YOUR INSTRUCTIONS: Write down nothing except how many lines in the entries contain "weaker".

[DATA FOR REVIEW Boundary: Start]

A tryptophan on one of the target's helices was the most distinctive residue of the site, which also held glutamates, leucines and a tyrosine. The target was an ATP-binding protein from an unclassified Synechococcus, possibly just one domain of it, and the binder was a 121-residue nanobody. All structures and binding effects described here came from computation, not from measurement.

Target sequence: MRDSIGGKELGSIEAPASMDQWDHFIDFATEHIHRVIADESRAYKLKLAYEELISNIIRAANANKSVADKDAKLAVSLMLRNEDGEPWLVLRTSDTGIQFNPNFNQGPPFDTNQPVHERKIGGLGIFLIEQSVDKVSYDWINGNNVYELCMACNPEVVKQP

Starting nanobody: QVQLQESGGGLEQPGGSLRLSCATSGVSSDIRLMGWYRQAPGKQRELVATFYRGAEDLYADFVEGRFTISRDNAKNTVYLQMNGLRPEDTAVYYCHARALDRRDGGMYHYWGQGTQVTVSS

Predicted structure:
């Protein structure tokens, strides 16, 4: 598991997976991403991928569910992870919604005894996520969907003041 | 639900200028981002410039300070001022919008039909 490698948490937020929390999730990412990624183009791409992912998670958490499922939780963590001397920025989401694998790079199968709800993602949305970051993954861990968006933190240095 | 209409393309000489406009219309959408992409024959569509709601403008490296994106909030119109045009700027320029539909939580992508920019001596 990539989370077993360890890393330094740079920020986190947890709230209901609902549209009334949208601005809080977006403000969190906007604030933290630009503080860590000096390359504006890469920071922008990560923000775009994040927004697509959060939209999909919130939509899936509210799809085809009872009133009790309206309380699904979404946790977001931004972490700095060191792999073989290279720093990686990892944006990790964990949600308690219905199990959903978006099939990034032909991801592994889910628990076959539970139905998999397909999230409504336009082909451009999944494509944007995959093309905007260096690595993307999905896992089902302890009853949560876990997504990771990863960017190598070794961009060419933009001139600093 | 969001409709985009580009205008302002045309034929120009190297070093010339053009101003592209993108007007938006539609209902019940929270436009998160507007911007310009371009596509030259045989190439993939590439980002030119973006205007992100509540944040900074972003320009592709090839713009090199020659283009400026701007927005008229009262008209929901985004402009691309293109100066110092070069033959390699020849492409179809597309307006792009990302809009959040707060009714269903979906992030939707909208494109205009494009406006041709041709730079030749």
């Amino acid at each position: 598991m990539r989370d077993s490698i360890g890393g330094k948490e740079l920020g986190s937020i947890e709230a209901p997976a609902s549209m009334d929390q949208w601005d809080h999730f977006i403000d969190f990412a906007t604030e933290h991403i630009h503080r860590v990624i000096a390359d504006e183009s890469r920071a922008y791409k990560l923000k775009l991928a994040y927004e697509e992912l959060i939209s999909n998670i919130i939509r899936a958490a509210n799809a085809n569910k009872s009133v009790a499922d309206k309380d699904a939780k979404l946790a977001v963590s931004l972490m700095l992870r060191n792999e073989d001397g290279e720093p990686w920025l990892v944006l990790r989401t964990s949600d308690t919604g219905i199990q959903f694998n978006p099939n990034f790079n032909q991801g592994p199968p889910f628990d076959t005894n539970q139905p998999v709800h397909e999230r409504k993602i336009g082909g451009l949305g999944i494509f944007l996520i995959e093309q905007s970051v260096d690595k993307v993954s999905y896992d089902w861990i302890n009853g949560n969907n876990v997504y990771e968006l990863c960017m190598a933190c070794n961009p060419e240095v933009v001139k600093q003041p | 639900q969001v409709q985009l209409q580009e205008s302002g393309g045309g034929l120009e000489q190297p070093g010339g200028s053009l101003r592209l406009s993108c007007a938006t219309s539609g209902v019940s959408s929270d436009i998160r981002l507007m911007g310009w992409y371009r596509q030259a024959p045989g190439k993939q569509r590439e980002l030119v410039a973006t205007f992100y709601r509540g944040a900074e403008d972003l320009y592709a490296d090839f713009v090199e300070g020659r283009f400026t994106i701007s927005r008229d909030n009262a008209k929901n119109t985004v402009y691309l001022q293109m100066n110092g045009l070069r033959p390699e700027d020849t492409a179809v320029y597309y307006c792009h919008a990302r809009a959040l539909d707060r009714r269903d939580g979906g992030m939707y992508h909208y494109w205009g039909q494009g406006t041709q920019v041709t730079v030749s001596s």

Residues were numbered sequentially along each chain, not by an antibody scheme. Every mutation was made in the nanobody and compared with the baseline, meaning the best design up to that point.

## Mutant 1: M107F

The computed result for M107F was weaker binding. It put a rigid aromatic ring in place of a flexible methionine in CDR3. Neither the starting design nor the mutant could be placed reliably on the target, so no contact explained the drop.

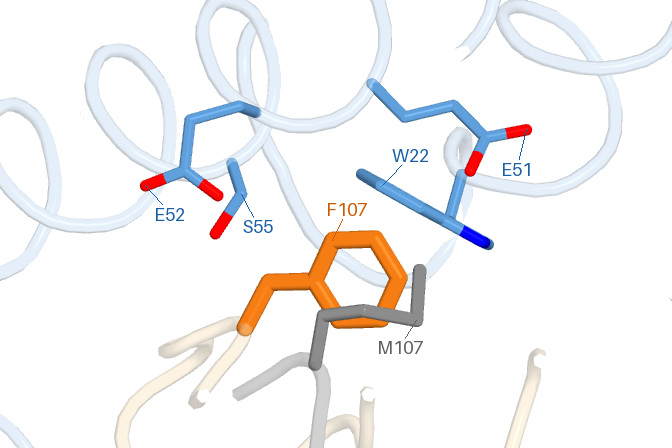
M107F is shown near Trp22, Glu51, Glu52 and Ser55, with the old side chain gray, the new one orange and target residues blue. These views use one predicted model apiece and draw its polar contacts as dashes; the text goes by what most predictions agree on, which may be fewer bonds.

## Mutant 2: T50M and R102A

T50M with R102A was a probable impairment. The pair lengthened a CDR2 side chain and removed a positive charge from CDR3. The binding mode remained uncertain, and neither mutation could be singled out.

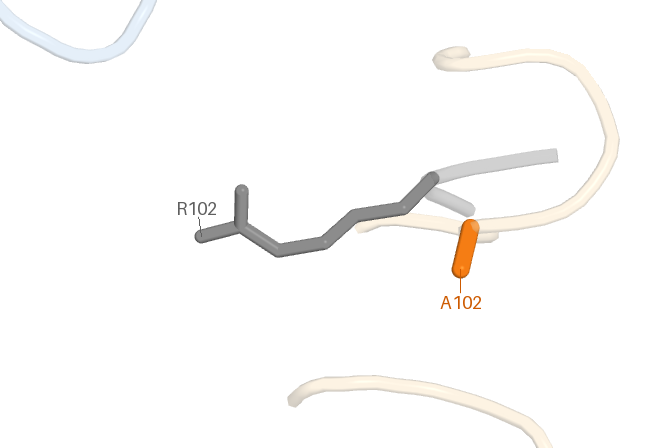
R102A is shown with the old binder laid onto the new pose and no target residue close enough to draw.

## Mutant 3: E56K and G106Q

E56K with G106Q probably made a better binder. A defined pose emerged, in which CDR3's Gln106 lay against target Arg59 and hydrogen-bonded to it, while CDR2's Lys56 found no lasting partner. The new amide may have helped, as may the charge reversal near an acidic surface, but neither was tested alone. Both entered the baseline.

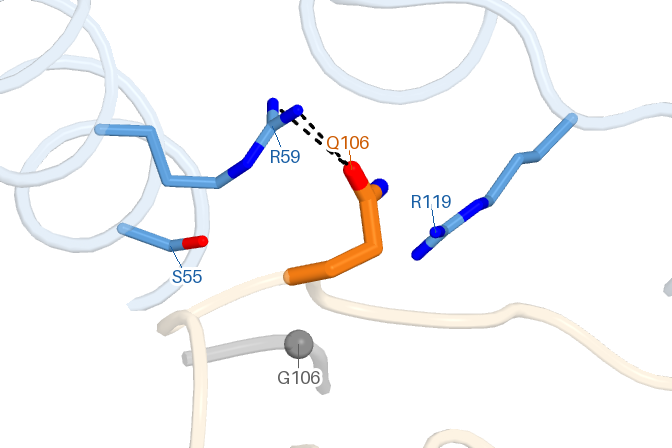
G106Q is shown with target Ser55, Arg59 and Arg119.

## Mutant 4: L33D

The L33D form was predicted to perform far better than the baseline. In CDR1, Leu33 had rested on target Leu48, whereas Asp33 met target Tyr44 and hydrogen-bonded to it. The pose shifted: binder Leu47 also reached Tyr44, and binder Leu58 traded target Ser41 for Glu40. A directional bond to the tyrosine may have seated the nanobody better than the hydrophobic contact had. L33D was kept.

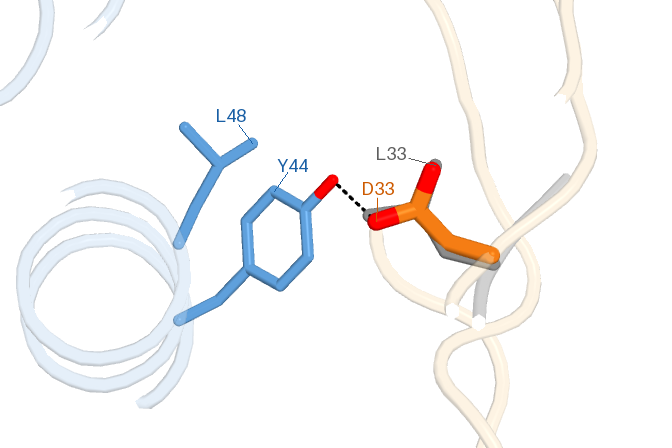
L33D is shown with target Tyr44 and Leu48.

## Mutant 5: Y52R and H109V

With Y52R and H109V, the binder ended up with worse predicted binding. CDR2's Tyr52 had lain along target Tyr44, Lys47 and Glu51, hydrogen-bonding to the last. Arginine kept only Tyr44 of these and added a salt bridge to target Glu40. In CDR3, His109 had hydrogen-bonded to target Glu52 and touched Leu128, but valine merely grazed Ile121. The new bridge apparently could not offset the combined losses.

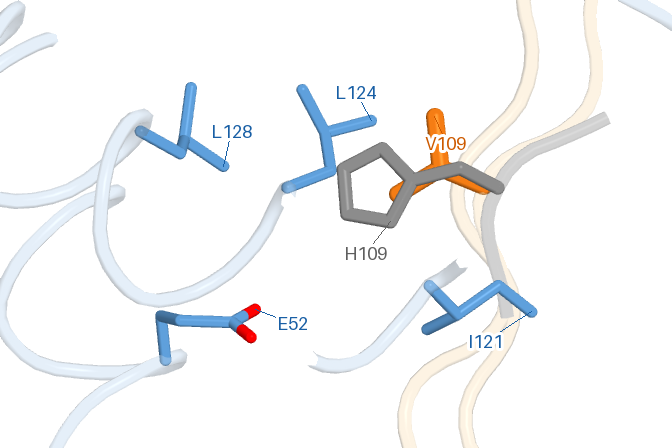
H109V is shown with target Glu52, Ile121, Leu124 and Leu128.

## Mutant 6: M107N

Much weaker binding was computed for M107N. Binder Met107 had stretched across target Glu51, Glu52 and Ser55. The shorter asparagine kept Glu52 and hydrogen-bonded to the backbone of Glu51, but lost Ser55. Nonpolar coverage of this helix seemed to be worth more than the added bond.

[DATA FOR REVIEW Boundary: End]

TASK SOLUTION: 2